The fine wine market started 2011 with a strong monthly performance with positive returns in January while other stock markets have remained relatively weak, according to a new report.
The Liv-ex 100 rose by 2.9% and the Claret Chip by 3.4% and year on year, the indices are up 40.8% and 52.4% respectively.
Evidence is emerging that the market is in a new phase in terms of favoured brands. Lafite, in particular, has underperformed the other first growths for two months in a row, and at precisely the time when Chinese demand might have been expected to be high in advance of the New Year celebrations.

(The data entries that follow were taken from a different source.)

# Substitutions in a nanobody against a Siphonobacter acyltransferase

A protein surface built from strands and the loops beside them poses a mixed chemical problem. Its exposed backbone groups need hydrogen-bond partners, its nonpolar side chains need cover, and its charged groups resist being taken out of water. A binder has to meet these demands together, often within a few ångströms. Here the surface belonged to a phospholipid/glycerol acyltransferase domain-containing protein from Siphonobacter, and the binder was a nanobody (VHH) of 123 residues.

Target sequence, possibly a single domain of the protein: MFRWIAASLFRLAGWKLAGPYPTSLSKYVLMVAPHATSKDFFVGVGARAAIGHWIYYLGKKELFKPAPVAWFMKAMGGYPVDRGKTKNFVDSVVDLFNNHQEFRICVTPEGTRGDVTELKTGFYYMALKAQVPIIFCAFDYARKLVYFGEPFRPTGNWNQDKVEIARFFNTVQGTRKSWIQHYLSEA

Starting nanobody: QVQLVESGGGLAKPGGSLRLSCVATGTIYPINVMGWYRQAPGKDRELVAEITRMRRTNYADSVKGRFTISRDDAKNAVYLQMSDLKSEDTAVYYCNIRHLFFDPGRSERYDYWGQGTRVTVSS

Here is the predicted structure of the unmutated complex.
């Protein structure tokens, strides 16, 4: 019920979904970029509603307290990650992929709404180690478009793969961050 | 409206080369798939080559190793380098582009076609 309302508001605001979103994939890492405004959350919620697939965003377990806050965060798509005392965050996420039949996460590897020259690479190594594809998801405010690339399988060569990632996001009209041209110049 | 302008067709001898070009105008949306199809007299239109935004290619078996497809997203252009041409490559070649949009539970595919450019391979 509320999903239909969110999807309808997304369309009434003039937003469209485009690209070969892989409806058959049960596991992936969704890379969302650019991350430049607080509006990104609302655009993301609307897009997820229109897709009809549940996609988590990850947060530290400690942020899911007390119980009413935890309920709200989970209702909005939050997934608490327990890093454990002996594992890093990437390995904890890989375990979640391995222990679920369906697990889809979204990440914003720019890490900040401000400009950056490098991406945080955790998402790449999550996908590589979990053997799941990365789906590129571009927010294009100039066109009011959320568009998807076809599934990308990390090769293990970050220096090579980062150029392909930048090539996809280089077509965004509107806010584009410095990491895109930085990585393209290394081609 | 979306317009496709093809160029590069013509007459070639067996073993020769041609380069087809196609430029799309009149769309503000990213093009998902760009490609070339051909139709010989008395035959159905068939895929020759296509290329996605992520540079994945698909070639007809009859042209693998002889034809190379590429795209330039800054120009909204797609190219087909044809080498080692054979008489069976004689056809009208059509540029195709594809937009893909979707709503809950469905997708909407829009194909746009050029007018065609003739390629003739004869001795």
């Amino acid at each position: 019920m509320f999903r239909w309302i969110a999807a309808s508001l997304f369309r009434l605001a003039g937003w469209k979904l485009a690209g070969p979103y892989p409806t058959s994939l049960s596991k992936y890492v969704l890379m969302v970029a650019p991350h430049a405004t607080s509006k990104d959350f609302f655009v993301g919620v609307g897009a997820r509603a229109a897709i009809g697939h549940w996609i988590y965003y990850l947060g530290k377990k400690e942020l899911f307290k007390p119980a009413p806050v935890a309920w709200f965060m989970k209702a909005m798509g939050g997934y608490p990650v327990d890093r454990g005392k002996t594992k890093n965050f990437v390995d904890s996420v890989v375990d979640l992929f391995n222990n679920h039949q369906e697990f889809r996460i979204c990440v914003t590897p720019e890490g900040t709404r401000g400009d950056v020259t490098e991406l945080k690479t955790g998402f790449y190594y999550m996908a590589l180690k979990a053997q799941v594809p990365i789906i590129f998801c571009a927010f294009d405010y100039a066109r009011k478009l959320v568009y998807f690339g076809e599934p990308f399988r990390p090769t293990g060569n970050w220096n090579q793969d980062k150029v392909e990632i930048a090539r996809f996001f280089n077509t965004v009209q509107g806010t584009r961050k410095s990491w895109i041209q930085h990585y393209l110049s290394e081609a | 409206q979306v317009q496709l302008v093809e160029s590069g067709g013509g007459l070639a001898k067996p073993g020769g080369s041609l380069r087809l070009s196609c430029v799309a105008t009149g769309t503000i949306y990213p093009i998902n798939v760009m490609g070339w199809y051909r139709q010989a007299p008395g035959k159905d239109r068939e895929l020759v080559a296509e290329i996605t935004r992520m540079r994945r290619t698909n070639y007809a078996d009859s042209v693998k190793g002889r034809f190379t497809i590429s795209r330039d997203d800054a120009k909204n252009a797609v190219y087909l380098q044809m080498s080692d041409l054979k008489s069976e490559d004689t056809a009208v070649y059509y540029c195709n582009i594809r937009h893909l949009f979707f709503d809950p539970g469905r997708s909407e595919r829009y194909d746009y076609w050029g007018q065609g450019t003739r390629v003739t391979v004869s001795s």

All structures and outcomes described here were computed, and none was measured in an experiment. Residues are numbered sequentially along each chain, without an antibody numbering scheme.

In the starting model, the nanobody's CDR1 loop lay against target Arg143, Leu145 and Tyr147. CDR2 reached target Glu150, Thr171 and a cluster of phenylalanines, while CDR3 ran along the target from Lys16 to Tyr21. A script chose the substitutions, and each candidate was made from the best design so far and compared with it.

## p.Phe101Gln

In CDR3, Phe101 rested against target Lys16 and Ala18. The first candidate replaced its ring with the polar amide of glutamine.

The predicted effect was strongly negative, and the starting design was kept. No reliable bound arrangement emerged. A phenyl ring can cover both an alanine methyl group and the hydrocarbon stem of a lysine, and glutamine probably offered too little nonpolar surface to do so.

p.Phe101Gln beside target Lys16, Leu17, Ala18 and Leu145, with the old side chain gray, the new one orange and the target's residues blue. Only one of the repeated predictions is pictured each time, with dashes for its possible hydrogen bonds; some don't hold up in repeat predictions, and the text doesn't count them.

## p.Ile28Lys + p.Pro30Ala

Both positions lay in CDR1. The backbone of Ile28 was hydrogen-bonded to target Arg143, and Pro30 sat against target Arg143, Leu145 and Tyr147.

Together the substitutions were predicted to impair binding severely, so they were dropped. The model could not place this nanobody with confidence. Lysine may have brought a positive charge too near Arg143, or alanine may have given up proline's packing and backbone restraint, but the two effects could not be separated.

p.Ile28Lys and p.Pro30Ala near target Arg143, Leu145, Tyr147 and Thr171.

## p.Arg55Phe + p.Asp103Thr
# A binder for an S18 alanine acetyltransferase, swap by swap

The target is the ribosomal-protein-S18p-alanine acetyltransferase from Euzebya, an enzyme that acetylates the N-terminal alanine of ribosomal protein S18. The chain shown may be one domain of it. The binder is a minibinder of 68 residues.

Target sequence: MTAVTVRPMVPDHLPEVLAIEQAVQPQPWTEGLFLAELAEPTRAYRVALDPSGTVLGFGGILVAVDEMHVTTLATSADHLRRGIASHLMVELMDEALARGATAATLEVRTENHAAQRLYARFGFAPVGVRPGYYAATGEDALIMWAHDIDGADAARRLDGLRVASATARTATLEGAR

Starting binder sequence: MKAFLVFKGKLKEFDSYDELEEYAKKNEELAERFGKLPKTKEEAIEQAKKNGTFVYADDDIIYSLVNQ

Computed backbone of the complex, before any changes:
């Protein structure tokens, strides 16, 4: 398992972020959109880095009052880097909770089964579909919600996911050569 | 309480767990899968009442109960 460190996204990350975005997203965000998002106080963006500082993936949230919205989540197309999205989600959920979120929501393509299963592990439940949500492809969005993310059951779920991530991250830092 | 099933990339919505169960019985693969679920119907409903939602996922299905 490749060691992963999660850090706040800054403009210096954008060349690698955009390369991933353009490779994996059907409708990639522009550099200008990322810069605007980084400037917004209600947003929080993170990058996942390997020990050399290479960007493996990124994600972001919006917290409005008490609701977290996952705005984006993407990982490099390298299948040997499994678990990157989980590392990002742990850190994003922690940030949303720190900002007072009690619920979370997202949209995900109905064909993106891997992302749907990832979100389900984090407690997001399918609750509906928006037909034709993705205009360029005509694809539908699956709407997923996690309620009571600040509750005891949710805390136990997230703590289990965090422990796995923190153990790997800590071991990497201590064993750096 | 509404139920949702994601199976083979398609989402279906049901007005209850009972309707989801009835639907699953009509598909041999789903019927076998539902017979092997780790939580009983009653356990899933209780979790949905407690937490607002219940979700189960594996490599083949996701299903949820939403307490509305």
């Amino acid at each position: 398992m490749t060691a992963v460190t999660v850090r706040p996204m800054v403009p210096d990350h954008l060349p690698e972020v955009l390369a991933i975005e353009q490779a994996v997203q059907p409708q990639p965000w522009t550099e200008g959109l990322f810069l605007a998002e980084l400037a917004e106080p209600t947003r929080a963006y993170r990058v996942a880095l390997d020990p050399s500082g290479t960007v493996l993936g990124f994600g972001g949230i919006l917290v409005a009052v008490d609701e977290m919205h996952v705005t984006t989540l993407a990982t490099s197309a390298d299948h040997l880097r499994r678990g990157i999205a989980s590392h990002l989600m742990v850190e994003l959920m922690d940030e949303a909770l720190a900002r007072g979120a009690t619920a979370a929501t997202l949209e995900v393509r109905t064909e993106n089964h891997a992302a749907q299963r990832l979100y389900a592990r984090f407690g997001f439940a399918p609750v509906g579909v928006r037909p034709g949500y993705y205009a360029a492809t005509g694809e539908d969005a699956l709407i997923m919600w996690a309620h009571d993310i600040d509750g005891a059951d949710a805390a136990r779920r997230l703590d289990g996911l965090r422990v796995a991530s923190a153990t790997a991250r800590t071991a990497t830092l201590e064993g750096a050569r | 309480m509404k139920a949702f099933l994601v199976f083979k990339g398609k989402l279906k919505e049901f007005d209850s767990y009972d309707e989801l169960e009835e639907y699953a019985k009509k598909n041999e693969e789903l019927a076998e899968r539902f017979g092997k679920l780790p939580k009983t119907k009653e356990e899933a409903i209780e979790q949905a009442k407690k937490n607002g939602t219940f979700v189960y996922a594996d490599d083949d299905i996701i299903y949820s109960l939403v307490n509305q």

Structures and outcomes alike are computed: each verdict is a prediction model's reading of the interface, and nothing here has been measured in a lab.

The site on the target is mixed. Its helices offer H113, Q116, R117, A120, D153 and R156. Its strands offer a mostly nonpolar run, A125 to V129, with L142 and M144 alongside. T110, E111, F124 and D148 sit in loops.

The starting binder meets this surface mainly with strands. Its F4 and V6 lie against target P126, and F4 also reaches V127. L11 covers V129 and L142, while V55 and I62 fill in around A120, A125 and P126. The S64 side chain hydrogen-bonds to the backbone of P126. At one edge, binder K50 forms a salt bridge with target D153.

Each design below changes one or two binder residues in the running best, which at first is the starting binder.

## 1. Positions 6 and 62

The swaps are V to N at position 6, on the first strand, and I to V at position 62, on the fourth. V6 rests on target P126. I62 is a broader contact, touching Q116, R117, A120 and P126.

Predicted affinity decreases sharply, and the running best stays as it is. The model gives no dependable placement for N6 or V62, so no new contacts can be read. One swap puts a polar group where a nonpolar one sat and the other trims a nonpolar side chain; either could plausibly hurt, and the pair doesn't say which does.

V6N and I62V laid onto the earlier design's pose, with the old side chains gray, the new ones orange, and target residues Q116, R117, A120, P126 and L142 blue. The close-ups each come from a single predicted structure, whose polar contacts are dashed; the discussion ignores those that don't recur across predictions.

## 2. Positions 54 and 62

Lafite prices have risen, but only around 2.5% over the two months on average across a range of vintages. It is a welcome trend according to Andrew della Casa, director of The Wine Investment Fund as the concentration of Asian demand on this particular brand has distorted index returns over the last 18 months and led to a number of misleading stories about conditions in the wider market.
The spotlight in January was taken by Haut Brion and Mouton Rothschild, both increased by an astonishing average of around 9%. Some specific vintages rose by much more, notably 1995 and 1996. Mouton 1996 recorded a remarkable 32% increase in just one month. ‘Mouton is now emerging as the most likely candidate to be the next Lafite, no doubt at least in part due to shrewd marketing associated with the presentation of its bottles.